§ What you are asked to do
Set down exactly the lines of the records from the top to the line containing "Folding the sequences"; include both.

§ Data listing
►
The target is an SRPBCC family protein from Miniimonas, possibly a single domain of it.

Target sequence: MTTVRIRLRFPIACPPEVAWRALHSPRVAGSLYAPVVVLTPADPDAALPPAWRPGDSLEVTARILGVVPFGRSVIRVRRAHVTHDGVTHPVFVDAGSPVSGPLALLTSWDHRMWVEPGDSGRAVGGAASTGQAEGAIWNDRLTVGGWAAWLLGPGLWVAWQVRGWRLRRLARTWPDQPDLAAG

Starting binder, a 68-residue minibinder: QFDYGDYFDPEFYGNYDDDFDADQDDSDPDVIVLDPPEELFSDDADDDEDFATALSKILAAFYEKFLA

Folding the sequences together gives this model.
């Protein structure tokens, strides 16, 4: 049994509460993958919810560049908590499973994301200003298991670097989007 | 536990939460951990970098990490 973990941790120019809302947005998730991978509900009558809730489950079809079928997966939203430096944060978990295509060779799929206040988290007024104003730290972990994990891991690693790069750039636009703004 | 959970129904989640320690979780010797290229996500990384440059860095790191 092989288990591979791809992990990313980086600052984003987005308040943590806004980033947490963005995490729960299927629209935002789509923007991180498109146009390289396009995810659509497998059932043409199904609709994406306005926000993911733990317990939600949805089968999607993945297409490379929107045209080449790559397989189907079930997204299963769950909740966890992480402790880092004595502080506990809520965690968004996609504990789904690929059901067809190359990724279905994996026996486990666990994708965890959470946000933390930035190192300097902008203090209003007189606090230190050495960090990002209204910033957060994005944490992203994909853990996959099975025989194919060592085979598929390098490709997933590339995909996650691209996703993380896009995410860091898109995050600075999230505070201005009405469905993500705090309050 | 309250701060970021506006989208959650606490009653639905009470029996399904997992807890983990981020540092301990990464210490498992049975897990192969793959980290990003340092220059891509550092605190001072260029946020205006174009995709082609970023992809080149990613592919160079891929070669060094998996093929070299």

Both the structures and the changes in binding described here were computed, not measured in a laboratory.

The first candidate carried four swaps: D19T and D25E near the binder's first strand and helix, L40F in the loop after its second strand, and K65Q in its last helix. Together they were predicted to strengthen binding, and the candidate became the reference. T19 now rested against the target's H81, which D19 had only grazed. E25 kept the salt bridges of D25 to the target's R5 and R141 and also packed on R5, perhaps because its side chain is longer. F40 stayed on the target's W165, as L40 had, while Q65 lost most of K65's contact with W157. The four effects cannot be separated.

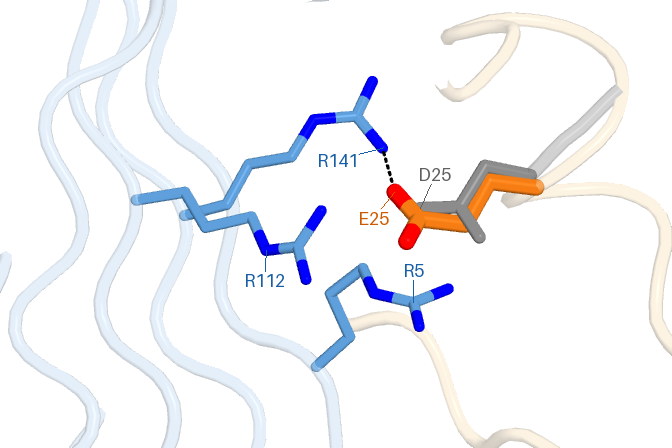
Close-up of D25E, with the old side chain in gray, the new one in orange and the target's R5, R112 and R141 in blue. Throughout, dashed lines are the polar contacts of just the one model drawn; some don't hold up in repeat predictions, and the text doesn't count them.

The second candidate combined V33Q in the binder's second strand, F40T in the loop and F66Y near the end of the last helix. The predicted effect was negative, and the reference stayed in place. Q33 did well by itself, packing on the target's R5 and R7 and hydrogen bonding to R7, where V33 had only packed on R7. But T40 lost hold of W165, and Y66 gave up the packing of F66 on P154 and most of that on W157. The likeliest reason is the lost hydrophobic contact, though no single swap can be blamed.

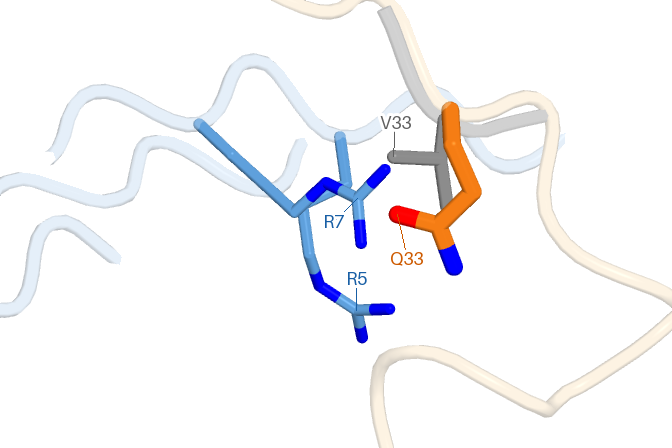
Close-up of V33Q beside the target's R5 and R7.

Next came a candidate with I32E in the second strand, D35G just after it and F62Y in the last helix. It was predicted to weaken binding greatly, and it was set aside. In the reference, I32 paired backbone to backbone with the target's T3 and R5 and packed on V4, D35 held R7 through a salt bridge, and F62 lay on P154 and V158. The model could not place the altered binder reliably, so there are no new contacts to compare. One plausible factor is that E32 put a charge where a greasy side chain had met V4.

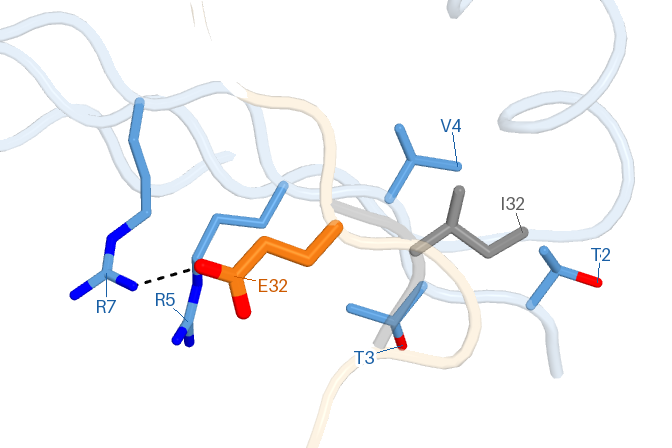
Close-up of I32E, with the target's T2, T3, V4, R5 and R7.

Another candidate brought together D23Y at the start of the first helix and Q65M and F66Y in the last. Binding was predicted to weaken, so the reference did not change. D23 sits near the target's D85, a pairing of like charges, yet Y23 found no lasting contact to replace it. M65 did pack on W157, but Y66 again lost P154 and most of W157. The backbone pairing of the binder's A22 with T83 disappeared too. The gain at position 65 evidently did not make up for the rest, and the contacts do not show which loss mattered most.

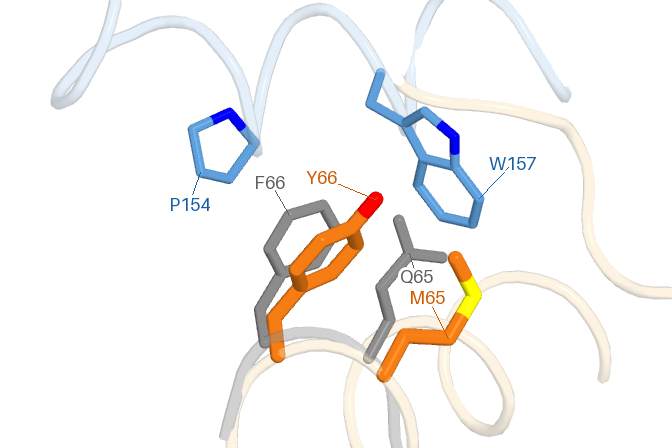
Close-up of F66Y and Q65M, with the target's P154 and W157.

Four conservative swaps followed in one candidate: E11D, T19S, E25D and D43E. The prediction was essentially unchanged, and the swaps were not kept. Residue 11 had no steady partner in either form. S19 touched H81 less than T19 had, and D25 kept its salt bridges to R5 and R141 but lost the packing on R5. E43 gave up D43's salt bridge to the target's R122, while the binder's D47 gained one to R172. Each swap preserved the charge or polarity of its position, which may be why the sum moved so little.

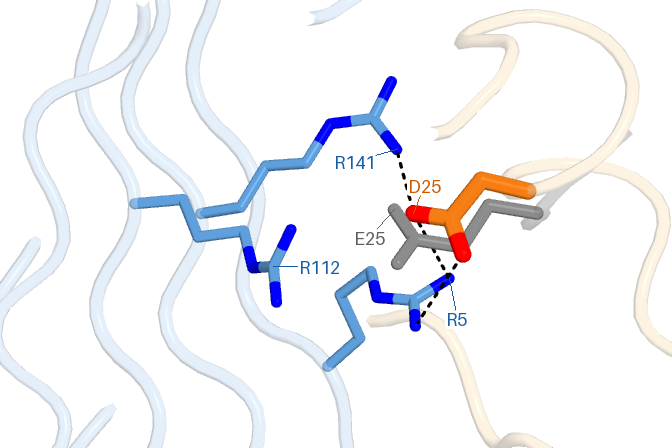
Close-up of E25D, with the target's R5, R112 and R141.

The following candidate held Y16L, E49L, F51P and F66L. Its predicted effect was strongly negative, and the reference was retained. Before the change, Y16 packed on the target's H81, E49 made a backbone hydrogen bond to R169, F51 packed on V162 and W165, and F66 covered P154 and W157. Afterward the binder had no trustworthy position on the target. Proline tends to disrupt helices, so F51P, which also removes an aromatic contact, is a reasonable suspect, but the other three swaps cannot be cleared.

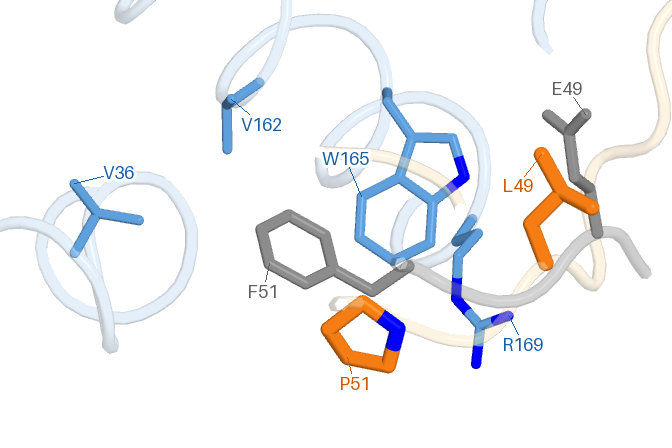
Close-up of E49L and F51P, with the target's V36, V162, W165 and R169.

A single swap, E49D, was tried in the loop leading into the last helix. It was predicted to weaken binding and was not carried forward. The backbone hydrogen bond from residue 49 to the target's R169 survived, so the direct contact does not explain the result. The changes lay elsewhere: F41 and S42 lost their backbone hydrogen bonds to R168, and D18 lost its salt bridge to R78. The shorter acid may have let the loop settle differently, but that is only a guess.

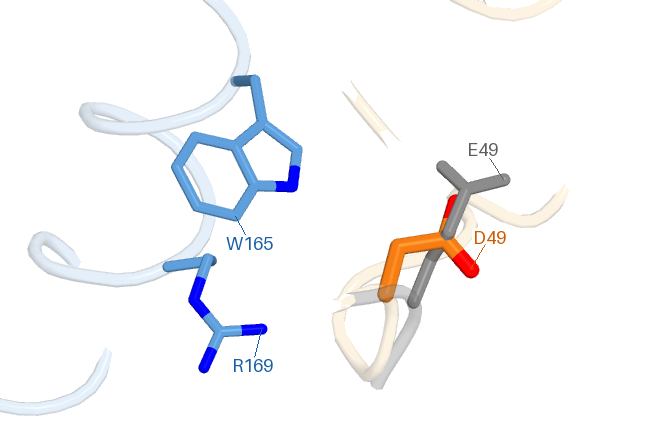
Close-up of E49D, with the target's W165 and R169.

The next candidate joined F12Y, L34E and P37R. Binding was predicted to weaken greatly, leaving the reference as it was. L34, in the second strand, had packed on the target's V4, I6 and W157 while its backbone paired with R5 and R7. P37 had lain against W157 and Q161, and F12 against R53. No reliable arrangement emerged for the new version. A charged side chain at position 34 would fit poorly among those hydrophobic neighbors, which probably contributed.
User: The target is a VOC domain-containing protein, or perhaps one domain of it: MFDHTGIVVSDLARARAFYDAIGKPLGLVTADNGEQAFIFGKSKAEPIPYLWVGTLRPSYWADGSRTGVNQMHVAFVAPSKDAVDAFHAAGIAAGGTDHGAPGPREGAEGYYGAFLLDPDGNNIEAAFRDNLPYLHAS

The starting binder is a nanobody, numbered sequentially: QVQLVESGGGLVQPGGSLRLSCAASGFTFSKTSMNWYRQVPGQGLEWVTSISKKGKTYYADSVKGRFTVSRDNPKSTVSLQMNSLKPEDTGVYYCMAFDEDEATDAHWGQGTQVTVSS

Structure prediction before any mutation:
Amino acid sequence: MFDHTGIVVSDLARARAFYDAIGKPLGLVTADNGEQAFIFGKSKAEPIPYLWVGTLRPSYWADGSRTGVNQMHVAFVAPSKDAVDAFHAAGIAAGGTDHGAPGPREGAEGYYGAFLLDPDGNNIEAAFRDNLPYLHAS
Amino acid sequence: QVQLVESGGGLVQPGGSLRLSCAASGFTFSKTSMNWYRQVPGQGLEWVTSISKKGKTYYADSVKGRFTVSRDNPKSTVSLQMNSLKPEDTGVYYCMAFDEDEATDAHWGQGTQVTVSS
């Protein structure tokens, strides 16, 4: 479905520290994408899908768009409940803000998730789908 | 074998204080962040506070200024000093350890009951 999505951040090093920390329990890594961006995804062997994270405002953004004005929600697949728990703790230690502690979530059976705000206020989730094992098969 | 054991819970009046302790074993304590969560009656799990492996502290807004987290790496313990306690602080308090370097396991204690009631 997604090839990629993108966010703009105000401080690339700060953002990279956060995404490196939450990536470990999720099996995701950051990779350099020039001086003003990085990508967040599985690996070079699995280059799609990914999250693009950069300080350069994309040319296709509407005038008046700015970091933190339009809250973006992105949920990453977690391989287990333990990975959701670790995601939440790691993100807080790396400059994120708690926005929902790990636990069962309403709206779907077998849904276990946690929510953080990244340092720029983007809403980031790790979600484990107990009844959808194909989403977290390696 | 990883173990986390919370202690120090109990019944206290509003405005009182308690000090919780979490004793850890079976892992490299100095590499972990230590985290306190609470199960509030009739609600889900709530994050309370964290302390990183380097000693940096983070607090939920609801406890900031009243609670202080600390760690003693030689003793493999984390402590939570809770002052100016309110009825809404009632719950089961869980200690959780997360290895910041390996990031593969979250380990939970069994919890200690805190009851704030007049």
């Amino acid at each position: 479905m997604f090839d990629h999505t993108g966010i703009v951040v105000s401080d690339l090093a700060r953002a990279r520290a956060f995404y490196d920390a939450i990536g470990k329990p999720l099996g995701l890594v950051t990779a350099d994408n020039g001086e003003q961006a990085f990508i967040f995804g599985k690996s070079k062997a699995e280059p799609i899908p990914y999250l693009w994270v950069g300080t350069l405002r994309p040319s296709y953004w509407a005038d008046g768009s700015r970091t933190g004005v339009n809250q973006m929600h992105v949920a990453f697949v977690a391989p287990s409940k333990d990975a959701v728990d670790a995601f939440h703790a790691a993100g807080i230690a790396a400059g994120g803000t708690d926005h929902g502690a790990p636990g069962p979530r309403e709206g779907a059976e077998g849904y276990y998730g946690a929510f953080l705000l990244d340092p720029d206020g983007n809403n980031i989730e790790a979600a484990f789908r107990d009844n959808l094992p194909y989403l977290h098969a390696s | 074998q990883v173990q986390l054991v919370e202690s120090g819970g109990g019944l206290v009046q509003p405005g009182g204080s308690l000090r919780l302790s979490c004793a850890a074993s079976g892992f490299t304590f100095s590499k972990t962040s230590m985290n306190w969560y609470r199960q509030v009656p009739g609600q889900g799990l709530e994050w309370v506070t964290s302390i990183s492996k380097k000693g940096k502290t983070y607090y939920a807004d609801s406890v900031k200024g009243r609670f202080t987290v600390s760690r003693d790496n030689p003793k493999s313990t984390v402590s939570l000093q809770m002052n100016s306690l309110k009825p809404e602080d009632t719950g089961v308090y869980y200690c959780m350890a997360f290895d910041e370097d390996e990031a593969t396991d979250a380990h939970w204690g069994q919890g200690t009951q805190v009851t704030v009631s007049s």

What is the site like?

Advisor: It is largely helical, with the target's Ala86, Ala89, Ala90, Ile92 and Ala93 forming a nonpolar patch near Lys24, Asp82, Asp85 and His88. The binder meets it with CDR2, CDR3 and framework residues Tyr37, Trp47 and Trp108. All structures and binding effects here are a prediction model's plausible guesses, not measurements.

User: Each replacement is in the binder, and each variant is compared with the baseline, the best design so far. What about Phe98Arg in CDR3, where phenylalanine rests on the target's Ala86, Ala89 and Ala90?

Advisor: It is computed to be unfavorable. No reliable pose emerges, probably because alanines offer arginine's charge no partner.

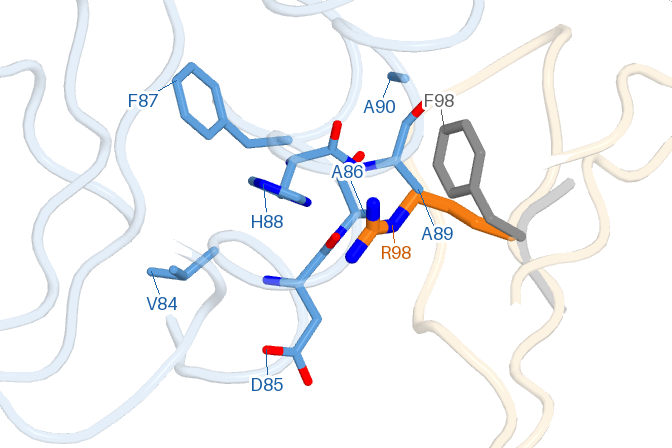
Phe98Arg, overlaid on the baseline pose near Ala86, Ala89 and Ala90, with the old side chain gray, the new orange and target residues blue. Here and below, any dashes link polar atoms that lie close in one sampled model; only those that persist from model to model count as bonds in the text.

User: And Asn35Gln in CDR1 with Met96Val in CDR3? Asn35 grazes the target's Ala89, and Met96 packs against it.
◄
§ Reply to the exercise
The target is an SRPBCC family protein from Miniimonas, possibly a single domain of it.

Target sequence: MTTVRIRLRFPIACPPEVAWRALHSPRVAGSLYAPVVVLTPADPDAALPPAWRPGDSLEVTARILGVVPFGRSVIRVRRAHVTHDGVTHPVFVDAGSPVSGPLALLTSWDHRMWVEPGDSGRAVGGAASTGQAEGAIWNDRLTVGGWAAWLLGPGLWVAWQVRGWRLRRLARTWPDQPDLAAG

Starting binder, a 68-residue minibinder: QFDYGDYFDPEFYGNYDDDFDADQDDSDPDVIVLDPPEELFSDDADDDEDFATALSKILAAFYEKFLA

Folding the sequences together gives this model.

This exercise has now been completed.